Work request> Count the lines in the records below that contain the word "stretch", and give only that number.
Start of Data for review
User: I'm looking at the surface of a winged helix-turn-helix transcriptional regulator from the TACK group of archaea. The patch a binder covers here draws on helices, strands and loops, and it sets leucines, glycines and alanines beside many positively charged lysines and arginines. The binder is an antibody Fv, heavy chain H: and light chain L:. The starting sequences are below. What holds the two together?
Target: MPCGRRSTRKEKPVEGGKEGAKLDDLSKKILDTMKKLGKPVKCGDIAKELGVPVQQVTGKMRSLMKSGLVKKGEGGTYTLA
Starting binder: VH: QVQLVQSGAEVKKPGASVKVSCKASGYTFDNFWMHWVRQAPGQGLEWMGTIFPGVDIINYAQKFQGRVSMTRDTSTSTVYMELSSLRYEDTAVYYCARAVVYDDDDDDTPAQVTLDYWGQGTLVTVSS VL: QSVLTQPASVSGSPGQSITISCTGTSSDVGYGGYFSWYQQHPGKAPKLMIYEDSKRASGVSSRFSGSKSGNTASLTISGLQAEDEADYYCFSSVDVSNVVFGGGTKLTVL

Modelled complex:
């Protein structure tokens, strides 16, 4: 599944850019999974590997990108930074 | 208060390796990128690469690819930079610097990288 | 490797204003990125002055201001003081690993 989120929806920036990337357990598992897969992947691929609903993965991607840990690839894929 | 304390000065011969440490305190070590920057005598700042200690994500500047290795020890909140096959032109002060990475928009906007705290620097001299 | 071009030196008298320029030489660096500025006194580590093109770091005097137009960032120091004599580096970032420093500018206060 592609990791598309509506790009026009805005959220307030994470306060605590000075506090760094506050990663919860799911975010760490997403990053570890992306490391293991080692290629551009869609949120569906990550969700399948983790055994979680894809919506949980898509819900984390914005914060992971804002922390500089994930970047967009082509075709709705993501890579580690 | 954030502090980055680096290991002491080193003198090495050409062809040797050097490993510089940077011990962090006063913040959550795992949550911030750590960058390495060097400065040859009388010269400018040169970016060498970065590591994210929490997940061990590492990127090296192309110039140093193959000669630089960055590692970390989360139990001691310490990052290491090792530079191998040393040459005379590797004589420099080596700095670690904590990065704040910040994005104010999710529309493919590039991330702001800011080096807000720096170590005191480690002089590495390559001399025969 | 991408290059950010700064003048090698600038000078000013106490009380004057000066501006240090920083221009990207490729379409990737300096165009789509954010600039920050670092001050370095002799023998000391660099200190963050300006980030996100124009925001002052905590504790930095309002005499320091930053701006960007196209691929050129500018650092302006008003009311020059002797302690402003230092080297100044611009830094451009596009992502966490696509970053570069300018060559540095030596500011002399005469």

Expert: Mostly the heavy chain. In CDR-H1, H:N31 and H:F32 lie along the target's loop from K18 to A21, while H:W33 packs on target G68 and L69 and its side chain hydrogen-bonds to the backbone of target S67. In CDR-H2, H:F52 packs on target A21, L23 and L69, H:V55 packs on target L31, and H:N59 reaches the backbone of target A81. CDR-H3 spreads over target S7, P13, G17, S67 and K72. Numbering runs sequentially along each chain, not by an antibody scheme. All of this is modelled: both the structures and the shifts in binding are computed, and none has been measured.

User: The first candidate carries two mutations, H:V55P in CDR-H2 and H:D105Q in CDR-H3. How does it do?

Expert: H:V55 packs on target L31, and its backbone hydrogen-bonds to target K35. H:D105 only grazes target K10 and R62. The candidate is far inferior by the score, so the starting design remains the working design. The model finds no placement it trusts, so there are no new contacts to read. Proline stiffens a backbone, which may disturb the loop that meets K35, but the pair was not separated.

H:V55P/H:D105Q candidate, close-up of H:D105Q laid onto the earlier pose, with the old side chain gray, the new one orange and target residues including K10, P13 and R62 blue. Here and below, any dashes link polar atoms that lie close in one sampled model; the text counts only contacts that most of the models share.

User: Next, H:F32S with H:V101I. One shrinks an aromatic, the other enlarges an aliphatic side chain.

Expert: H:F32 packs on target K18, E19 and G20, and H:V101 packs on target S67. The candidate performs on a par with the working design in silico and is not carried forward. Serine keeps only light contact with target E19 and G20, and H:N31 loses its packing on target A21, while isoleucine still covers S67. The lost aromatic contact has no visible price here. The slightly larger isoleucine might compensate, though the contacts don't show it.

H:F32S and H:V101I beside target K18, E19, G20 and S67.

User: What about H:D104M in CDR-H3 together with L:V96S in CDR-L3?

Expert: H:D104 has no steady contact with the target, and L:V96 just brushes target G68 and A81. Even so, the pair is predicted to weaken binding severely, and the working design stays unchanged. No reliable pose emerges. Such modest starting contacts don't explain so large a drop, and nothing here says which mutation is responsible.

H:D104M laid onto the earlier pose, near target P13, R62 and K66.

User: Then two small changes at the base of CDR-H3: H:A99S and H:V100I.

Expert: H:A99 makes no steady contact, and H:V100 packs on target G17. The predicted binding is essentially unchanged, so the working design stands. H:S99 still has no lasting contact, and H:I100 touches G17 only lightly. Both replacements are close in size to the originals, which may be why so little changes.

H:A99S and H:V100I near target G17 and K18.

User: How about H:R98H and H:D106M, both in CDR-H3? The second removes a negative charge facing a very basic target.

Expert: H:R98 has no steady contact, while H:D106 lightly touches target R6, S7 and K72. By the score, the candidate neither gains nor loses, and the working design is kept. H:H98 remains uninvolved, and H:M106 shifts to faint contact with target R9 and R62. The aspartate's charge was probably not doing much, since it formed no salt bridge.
End of Data for review
Start of Data for review
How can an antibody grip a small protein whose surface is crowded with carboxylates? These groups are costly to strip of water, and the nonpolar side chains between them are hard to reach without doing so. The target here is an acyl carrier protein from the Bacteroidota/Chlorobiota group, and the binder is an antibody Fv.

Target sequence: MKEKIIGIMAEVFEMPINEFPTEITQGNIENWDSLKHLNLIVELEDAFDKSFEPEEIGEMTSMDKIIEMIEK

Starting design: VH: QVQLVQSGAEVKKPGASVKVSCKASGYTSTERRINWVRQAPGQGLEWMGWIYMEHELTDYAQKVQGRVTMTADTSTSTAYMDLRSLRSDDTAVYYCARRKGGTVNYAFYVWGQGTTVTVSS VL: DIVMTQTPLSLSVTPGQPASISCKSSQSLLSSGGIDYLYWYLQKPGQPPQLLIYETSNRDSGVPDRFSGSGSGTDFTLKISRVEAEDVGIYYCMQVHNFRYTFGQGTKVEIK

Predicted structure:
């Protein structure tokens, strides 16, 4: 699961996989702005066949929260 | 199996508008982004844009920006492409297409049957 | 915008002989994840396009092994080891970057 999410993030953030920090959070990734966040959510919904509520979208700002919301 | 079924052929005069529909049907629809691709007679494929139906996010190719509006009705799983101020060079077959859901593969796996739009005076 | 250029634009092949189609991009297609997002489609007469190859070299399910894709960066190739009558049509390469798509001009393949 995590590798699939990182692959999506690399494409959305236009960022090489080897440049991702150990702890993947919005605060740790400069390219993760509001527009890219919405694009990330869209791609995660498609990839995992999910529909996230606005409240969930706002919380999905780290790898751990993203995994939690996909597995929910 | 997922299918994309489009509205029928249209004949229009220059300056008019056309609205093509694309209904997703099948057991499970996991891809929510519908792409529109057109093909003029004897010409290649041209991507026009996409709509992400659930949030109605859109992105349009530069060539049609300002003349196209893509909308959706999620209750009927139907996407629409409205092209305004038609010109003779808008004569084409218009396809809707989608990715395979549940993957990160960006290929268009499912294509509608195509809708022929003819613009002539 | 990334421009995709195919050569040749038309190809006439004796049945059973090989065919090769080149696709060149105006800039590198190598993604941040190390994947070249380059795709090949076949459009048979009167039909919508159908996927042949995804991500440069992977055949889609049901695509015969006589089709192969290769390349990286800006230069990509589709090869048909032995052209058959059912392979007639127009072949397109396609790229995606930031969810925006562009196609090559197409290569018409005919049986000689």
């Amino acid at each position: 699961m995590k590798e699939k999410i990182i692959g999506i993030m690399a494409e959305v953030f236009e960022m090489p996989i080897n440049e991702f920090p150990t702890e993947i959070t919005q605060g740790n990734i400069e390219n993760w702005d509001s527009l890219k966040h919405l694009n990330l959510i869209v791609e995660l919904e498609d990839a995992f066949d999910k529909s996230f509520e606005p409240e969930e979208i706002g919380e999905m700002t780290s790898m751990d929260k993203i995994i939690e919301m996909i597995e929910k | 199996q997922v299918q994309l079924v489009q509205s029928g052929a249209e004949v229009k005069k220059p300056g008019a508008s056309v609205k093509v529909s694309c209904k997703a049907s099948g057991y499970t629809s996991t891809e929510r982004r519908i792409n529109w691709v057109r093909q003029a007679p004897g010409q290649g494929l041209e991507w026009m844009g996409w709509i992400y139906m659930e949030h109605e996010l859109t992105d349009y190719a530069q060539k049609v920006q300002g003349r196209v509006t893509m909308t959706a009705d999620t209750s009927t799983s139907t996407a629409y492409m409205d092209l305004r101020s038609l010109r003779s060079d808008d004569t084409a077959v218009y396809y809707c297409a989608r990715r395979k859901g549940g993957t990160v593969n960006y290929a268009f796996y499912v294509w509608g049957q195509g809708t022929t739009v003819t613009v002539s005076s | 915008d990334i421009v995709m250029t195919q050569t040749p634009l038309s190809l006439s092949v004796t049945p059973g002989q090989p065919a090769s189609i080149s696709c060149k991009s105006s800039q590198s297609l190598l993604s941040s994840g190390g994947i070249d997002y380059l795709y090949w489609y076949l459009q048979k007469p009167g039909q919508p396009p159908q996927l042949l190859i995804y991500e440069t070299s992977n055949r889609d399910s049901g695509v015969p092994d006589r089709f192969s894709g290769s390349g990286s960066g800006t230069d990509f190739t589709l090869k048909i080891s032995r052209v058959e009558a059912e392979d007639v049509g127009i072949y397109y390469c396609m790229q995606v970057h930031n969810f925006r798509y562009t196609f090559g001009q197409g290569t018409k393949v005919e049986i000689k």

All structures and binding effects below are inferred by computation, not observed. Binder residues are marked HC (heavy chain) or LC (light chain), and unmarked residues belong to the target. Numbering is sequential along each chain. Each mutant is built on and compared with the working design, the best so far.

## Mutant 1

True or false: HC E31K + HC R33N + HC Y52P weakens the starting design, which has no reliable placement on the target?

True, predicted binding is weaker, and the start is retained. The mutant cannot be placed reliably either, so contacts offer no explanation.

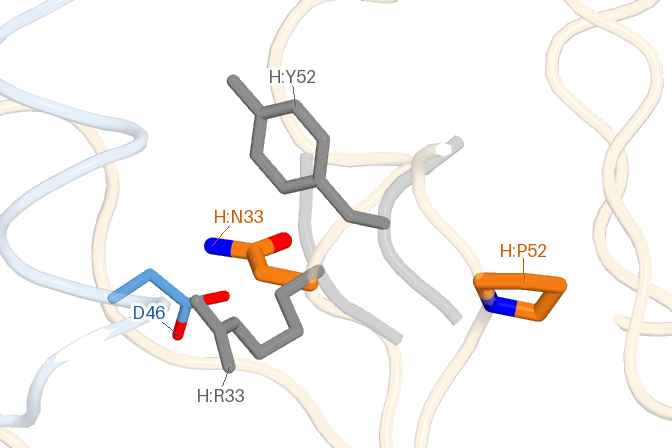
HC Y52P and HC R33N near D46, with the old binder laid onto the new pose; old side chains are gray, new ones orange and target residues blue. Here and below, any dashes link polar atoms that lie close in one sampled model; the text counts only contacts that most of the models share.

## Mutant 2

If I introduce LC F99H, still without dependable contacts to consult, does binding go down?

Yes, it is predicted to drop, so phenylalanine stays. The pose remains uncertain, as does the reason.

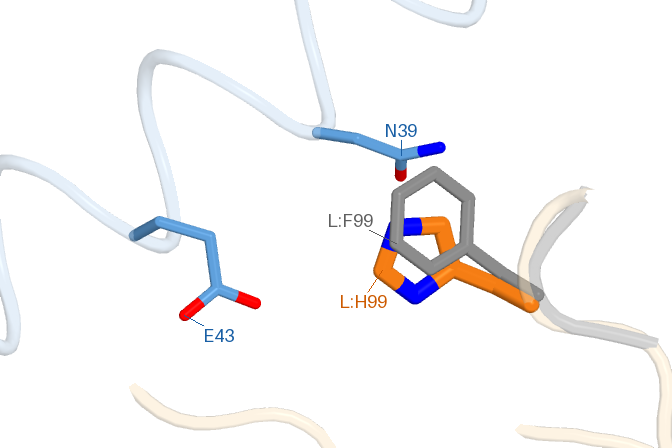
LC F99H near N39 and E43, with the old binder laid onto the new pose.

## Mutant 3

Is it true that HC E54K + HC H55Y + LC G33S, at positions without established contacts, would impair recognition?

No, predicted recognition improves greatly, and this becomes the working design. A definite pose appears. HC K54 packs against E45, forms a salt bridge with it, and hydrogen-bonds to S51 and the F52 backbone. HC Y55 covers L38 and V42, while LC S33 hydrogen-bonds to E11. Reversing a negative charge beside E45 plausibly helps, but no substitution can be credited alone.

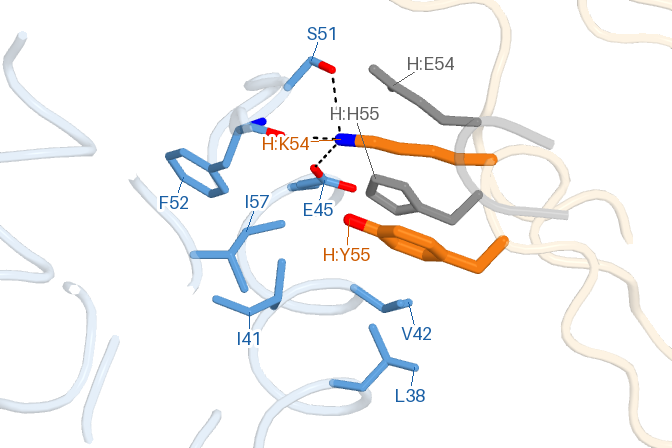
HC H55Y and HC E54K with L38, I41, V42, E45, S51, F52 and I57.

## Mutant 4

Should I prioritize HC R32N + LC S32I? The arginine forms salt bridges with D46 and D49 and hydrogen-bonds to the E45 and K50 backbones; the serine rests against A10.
End of Data for review
Start of Data for review
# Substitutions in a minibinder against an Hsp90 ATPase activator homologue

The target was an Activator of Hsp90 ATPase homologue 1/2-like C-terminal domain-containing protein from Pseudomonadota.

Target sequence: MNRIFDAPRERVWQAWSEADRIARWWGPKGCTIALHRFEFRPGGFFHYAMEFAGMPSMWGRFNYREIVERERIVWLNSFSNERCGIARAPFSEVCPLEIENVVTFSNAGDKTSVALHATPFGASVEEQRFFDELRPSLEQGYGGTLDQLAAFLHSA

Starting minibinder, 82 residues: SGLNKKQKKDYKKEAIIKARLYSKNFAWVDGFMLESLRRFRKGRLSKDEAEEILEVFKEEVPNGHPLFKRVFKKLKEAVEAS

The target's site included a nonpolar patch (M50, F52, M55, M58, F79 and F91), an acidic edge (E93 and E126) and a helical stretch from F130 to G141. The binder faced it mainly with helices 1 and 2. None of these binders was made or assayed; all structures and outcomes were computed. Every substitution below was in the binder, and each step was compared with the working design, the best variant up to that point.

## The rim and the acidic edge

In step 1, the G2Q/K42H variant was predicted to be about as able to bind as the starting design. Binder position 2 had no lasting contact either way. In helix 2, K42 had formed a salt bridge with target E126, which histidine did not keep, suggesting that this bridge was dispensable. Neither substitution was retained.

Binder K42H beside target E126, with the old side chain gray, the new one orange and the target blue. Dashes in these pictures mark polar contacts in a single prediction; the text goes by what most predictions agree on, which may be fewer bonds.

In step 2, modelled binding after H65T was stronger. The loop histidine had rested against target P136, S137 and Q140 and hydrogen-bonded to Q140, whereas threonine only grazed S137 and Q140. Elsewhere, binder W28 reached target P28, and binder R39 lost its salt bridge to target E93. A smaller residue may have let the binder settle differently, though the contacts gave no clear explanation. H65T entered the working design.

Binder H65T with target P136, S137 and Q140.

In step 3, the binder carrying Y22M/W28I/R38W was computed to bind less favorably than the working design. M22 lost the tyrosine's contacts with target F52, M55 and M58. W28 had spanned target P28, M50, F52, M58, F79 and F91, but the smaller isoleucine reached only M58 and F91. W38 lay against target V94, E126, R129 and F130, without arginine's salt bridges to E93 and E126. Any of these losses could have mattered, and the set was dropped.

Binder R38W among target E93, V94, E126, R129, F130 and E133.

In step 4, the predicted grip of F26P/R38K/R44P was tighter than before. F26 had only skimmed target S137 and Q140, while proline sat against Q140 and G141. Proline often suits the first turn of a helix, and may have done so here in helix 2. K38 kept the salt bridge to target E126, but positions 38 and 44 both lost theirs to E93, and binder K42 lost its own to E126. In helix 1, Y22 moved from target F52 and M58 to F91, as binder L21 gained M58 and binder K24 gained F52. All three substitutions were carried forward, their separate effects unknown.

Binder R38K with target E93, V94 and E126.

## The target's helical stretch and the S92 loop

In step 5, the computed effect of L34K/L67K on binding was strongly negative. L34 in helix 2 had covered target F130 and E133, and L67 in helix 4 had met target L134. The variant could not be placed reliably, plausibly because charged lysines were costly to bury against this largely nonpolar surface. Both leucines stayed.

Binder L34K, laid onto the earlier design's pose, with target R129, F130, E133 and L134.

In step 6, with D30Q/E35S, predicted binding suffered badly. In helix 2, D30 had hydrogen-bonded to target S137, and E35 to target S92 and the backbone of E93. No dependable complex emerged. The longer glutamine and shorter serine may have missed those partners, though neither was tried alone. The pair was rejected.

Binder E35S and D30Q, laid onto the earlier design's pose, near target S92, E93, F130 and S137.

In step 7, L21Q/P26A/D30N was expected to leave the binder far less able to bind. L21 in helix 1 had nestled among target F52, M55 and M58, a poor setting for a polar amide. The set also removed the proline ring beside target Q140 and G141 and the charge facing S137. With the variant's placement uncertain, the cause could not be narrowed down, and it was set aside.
End of Data for review
Expected output> 2